Double digit growth forecast by buoyant Reed Elsevier
Reed Elsevier shares shot up nearly 8 per cent yesterday after the publisher said that it would return to double digit earnings growth from this year.
The group said its restructuring programme,launched in 2000, had run its course and that the weakness seen in some of its markets had disappeared. As a sign of its confidence, the company pushed up its 2004 dividend by 8 per cent, saying it was moving from a "modest" pay-out policy to a "progressive" one.
Sir Crispin Davis, the chief executive who was reporting results for 2004, said: "In recent years we have made enormous strides in executing against our strategy for growth.
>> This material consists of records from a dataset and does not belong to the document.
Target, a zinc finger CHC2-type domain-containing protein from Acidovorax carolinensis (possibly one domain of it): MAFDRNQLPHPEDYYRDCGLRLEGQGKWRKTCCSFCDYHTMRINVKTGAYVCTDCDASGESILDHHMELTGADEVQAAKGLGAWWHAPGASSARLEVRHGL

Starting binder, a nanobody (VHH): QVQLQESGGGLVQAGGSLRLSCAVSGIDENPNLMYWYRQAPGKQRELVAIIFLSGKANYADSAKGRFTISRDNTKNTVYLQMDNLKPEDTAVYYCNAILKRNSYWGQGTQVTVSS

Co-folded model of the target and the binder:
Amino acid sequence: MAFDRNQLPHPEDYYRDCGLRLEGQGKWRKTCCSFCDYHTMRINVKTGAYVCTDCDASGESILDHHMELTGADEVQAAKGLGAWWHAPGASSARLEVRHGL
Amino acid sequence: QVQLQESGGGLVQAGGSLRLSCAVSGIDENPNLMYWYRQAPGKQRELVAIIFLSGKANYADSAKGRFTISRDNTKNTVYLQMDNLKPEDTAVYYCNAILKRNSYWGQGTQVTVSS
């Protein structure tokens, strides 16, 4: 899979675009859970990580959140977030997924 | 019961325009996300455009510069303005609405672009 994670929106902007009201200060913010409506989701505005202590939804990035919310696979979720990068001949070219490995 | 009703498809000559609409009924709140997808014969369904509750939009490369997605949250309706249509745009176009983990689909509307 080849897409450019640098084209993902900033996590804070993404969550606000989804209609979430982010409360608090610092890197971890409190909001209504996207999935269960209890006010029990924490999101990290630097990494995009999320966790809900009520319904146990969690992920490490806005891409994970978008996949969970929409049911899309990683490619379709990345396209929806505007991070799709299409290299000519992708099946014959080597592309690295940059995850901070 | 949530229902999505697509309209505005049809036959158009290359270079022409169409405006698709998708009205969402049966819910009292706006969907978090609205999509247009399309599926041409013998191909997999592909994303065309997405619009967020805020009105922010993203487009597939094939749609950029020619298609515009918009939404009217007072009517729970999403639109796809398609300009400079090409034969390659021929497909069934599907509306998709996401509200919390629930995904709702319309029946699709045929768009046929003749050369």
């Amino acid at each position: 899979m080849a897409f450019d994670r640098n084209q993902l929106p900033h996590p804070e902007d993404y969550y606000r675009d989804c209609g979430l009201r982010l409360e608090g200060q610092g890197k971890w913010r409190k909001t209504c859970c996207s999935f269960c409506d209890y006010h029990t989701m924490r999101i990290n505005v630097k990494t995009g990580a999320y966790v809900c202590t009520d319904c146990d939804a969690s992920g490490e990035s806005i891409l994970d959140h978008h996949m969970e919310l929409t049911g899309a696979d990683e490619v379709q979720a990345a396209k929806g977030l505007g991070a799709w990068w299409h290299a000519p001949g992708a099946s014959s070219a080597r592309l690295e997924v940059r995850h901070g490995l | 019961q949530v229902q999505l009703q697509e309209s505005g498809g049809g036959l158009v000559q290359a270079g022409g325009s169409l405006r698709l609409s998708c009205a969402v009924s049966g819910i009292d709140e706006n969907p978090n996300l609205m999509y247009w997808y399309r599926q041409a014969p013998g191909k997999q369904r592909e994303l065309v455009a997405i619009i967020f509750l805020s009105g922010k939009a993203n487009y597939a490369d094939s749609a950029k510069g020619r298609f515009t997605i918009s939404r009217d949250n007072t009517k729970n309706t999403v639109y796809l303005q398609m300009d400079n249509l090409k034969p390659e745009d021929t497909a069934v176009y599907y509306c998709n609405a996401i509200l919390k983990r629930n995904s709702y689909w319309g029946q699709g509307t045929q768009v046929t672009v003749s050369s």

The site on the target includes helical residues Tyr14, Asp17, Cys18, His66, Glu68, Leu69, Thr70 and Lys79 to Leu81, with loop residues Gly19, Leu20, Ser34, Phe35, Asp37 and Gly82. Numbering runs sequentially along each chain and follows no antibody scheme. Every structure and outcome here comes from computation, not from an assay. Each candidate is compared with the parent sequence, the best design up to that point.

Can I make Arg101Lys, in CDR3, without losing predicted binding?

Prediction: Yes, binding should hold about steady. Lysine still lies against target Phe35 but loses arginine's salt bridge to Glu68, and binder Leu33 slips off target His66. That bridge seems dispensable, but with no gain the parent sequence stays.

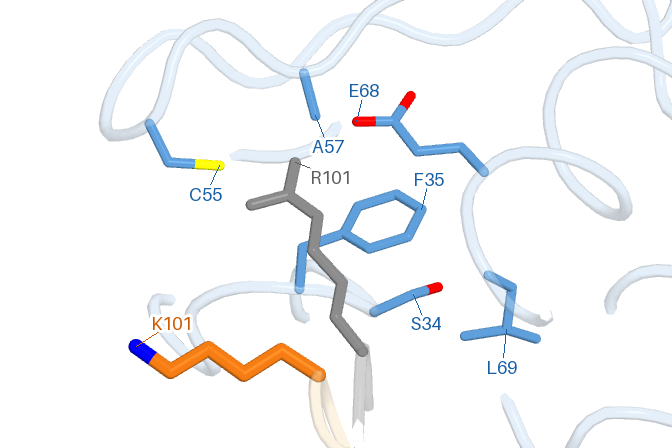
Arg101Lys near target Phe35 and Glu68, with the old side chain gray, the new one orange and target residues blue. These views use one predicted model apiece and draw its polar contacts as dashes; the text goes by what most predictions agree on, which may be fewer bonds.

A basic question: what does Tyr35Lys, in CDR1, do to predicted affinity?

"Our markets have not been easy over that period but are now clearly on the turn."
Reed has four divisions: science and medical publishing, businesses-to-business, education and legal. The company said the softness seen in the education market in the US over the past couple of years would rebound "very strongly" in 2005.
In its business-to-business division, 2004 had seen the first growth in underlying revenues, which edged up 2 per cent, for nearly four years. Within that, the UK grew 5 per cent. Launches in the year included 10 new titles and five new exhibitions in China alone. Demand was rising for advertising in its magazines and the spin-off exhibitions.
Reed Elsevier also detected an improvement in academic science library budgets, which are expected to grow in 2005. It also suggested that a rival new business model in science publishing, where the author pays for publication, had not proved to be the threat that some in the City had perceived.
"After seven years, all the author-pays journals have less than 1 per cent market share. In 2004, the share actually slipped, slightly, because of fewer launches and concerns about the validity of the model."
Underlying turnover growth for the group was 3 per cent, compared with a flat performance in 2003.